● **Source data**
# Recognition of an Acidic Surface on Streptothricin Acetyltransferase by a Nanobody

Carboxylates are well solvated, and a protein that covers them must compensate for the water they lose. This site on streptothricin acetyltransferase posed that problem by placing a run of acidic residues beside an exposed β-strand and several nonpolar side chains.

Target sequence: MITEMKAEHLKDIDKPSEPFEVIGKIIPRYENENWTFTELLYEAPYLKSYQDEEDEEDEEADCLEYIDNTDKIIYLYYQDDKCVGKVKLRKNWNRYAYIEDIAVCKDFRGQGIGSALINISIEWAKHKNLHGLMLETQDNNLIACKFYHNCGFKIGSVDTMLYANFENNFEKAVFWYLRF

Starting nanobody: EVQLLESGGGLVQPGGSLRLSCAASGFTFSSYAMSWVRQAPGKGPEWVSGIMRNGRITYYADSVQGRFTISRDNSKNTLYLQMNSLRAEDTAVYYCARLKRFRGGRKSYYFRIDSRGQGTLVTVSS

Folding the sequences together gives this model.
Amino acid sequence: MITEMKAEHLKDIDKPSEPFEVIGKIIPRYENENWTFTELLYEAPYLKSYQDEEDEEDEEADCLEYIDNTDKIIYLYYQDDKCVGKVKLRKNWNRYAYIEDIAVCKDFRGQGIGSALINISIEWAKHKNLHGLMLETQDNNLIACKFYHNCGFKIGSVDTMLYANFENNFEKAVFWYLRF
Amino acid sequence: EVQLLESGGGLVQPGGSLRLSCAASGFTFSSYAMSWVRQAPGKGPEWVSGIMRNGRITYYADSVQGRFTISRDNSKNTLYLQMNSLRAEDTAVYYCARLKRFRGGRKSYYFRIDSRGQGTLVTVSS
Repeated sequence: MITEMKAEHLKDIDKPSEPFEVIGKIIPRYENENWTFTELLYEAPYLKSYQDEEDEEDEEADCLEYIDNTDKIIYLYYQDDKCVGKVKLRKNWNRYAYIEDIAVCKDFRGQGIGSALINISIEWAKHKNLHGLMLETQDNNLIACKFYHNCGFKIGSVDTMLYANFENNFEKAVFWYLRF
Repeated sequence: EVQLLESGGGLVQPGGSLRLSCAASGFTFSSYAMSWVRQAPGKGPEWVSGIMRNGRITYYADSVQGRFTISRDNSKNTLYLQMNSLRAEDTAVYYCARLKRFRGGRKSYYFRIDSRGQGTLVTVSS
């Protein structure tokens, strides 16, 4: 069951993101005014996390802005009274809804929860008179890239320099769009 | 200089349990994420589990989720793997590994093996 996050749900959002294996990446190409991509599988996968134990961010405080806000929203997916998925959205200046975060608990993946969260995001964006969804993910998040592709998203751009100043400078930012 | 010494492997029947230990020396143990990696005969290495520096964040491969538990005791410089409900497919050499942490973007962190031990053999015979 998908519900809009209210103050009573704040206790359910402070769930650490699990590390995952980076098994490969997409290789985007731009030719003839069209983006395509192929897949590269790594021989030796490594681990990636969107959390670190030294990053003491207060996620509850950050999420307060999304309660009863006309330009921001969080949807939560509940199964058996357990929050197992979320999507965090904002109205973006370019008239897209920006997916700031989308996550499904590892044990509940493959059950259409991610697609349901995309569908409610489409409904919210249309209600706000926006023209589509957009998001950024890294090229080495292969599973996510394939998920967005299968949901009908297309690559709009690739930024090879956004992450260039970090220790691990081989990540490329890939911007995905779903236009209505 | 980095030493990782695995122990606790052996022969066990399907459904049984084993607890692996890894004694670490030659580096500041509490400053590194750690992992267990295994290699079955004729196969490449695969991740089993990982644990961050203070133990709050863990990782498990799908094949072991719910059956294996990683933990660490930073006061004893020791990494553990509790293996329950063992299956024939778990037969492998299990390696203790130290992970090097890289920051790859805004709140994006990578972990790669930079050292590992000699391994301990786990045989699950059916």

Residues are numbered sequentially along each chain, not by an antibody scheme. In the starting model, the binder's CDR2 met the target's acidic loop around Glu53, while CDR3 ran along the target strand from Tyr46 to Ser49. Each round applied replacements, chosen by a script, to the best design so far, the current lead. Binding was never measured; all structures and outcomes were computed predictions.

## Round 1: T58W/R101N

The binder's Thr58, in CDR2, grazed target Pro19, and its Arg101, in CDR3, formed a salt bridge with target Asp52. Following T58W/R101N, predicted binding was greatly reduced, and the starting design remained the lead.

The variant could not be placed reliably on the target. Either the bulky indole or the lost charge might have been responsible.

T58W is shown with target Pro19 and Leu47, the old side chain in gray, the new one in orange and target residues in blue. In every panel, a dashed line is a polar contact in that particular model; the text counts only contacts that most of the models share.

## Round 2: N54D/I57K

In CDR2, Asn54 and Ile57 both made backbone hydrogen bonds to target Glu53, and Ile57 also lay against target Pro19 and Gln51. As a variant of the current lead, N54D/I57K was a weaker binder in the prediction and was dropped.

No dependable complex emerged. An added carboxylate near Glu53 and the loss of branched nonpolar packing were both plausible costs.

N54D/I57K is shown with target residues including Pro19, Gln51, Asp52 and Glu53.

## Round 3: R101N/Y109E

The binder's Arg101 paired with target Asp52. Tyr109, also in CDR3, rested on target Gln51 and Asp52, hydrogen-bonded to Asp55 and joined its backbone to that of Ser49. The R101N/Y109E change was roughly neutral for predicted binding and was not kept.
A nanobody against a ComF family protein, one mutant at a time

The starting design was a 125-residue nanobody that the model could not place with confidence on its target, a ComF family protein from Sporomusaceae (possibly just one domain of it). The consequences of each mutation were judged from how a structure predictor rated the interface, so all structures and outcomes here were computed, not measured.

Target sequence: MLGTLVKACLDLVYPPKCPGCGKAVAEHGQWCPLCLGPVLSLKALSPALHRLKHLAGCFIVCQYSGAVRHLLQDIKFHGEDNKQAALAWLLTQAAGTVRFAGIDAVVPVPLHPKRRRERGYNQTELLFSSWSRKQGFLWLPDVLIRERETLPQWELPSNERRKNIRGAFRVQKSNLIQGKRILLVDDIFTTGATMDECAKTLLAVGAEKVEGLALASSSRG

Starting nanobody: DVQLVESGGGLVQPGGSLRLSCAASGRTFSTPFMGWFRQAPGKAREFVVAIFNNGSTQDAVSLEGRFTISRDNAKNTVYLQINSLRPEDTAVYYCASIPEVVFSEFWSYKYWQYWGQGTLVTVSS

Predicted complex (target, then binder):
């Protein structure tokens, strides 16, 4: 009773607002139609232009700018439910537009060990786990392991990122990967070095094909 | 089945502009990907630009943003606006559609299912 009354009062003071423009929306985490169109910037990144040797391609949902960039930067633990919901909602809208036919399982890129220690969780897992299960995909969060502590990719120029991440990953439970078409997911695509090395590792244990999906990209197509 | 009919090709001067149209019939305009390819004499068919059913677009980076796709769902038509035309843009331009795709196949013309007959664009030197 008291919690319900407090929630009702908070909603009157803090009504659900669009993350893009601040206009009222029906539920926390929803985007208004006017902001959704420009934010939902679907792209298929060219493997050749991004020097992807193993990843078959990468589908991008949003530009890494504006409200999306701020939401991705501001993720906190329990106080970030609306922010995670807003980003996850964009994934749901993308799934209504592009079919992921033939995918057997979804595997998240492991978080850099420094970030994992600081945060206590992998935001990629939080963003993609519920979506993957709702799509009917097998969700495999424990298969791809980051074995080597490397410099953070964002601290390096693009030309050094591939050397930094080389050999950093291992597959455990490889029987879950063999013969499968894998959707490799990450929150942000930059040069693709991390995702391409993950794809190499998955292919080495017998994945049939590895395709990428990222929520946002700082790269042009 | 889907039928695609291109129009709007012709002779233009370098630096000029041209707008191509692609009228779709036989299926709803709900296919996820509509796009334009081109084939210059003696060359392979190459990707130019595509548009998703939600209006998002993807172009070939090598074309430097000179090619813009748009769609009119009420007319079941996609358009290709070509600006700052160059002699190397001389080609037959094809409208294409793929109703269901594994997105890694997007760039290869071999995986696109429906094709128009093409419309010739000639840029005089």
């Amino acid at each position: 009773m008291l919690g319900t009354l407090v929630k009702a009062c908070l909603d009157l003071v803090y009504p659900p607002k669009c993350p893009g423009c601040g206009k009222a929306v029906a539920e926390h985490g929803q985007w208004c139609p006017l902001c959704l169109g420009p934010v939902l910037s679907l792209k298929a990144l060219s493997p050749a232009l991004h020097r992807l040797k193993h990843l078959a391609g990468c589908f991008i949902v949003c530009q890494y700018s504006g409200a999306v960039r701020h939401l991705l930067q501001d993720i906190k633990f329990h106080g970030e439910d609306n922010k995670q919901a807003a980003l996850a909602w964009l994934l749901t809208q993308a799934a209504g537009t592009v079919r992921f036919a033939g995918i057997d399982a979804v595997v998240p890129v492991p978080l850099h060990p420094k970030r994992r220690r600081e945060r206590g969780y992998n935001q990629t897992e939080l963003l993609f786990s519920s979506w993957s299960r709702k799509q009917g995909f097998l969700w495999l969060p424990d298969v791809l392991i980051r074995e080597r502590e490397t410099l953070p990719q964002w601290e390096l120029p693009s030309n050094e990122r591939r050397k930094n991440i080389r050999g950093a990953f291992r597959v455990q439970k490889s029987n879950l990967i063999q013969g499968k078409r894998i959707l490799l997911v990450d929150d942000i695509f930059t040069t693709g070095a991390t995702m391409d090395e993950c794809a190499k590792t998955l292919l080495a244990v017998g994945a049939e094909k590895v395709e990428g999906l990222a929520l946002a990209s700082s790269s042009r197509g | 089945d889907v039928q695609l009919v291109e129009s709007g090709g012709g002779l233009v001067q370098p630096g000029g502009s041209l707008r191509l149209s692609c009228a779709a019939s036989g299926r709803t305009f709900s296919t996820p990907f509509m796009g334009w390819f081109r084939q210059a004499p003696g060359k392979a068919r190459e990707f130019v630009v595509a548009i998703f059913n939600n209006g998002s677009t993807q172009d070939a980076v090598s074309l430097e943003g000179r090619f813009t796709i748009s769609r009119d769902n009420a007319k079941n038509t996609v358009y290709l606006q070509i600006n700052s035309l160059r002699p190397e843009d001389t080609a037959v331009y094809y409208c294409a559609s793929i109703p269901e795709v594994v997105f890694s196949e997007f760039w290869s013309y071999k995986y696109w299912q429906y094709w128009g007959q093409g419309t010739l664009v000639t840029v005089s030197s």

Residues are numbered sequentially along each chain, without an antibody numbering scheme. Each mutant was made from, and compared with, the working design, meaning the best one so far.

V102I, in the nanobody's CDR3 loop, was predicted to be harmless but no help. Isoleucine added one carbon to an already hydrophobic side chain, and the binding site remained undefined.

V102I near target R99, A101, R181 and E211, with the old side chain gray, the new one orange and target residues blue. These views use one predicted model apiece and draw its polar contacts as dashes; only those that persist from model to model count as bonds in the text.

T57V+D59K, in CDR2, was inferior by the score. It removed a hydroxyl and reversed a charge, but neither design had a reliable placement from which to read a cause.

● **Task requirements**
Reproduce exactly, with nothing added, the lines from the one that contains "Residues are numbered sequentially along each chain, without" to the end of the data.

● **Task response**
Residues are numbered sequentially along each chain, without an antibody numbering scheme. Each mutant was made from, and compared with, the working design, meaning the best one so far.

V102I, in the nanobody's CDR3 loop, was predicted to be harmless but no help. Isoleucine added one carbon to an already hydrophobic side chain, and the binding site remained undefined.

V102I near target R99, A101, R181 and E211, with the old side chain gray, the new one orange and target residues blue. These views use one predicted model apiece and draw its polar contacts as dashes; only those that persist from model to model count as bonds in the text.

T57V+D59K, in CDR2, was inferior by the score. It removed a hydroxyl and reversed a charge, but neither design had a reliable placement from which to read a cause.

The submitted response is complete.